Desde hace 17 años la Asamblea General de la Organización de Naciones Unidas (ONU) proclamó el 3 de diciembre como el Día Internacional de las Personas con Discapacidad, fecha que coincide con la de la Medicina Latinoamericana.
El atinado dictamen emergió para vindicar y hacerle justicia, en medio de tantos atropellos afectivos, a ese humano encargo de comprender la vida como el oficio de dos seres gemelares que coexisten bajo el arresto de un solo corazón: el que por naturaleza somos y ese otro invisible que junto al primero da resistencia y persevera.
De acuerdo con criterios de la Organización Mundial de Salud (OMS), discapacitado es todo aquel que padece de modo temporal o permanente una disminución de sus facultades físicas, mentales o sensoriales, lo cual le impide realizar por sí mismo su desempeño físico, mental, social, ocupacional o económico, a causa de determinada carencia anatómica o psicológica.
Por ello, hacerle una marca al calendario a favor de los millones de seres que en todo el planeta se oponen a las fuerzas de su realidad con el sobrepeso de alguna limitación, no es más que un racional espaldarazo de esta civilización, signada con visos de desquiciamiento, a las crudas maquinarias que se parapetan hoy en un mundo cargado de obstáculos.
Un mundo que subyace triste ante la probada invalidez de los que le articulan aciagas políticas, y le acrecientan la miseria y el hambre bajo los emblemas contemporáneos de una crisis. Un mundo que polariza arbitrariamente sus economías, sus invenciones, sus sociedades. Un mundo más cuadrado que redondo, que concentra en los países pobres y en desarrollo cerca del 80 por ciento de sus discapacitados, y en el que muchos de los contenidos en esa cifra nunca han tocado las teclas de un teléfono ni las de una computadora de alta velocidad.
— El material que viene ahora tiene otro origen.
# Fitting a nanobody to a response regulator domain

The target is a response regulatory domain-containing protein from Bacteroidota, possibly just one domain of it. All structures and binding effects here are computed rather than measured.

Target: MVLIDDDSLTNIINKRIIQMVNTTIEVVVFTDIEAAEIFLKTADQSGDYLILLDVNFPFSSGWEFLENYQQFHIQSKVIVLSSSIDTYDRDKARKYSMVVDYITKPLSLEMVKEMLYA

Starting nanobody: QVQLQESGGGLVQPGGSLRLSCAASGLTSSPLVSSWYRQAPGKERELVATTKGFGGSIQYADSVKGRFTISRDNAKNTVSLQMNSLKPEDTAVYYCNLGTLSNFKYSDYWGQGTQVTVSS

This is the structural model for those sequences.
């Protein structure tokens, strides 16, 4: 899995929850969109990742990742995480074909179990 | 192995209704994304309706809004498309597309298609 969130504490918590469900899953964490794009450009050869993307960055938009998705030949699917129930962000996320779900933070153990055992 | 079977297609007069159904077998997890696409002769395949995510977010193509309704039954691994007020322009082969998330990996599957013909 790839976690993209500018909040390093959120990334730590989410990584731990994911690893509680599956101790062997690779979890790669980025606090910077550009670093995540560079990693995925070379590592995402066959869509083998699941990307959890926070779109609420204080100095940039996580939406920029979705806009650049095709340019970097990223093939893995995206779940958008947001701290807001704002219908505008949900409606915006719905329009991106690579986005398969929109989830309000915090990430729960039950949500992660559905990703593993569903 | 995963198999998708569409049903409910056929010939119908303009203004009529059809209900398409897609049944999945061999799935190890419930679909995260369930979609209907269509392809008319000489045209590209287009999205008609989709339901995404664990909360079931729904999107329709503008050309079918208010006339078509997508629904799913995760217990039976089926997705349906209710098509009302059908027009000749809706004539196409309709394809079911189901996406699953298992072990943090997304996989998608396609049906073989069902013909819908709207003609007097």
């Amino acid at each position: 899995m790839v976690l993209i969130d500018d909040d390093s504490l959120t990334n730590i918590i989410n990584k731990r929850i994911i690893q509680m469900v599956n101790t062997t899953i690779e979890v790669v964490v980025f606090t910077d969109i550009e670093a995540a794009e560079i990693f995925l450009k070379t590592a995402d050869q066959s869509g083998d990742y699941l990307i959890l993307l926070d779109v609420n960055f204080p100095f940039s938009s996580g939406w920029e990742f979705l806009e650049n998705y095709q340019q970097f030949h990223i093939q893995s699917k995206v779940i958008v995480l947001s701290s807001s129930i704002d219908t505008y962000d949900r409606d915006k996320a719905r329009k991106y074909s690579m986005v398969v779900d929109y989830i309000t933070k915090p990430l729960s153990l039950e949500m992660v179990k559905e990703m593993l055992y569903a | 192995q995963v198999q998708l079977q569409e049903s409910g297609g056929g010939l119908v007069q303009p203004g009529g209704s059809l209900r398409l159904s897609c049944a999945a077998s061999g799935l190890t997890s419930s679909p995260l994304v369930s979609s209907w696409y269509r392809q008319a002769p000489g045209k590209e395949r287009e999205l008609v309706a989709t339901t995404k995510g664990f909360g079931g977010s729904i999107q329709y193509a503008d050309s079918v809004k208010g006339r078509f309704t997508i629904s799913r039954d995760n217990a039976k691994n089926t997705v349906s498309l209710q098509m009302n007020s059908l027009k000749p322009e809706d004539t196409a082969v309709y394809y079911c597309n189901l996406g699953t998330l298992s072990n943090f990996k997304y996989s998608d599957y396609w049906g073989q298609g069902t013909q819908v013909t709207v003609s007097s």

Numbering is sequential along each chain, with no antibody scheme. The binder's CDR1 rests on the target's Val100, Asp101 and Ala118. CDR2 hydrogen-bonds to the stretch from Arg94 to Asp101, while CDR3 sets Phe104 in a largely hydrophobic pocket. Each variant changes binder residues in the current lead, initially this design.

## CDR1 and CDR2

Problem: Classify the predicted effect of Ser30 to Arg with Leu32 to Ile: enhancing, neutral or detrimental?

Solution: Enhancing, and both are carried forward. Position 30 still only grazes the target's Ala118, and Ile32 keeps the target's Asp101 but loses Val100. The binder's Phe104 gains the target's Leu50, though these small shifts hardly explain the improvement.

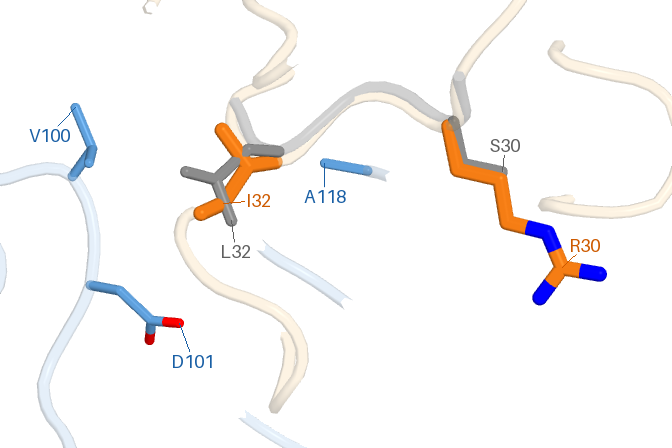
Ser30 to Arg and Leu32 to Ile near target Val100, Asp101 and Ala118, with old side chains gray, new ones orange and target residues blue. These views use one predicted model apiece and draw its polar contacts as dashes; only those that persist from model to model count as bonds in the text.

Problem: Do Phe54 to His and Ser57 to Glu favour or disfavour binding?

Un mundo al que no le queda más remedio que existir entre amenazas y metrallas, con el sigilo de no saber los cuerpos que quedarán inválidos, cuando no muertos, ante las bombas y los tiros que se cruzan, como si fueran flores, por la fuerza de tanta hostilidad y tanto terrorismo.
Un mundo que también ensancha día a día el número de los que ven sucumbir al menos una de sus potencialidades físicas o mentales por culpa de la malnutrición, la escasez de agua potable, la miseria, la insalubridad y hasta el olvido.
Pero en un mundo como este, donde también hay hombres que se saben amigos del propio hombre por desvelarse para tender puentes en vez de barreras, la capacidad de crear y creer en uno mismo puede quitarle dolores a la discapacidad.
¿Acaso alguien duda que allá por las selvas ecuatorianas, o por las inhóspitas lomas de Nicaragua, desde donde se tocan las venas sangrantes de América Latina, la raza humana, como la llamó Martí, no redime hoy, con sus mejores aciertos, de la miseria?
Por eso, no me escondo para decir que me conmueve esta fecha, sobre todo porque me sostiene el aliento con que convidan a existir muchos de los que andan por ahí desprovistos de alguna facultad, al mirar la vida siempre con lentes verdes, y levantar con paciencia, por encima de los mil demonios que les rondan, el yo de sus propósitos mediatos y el de sus largas utopías.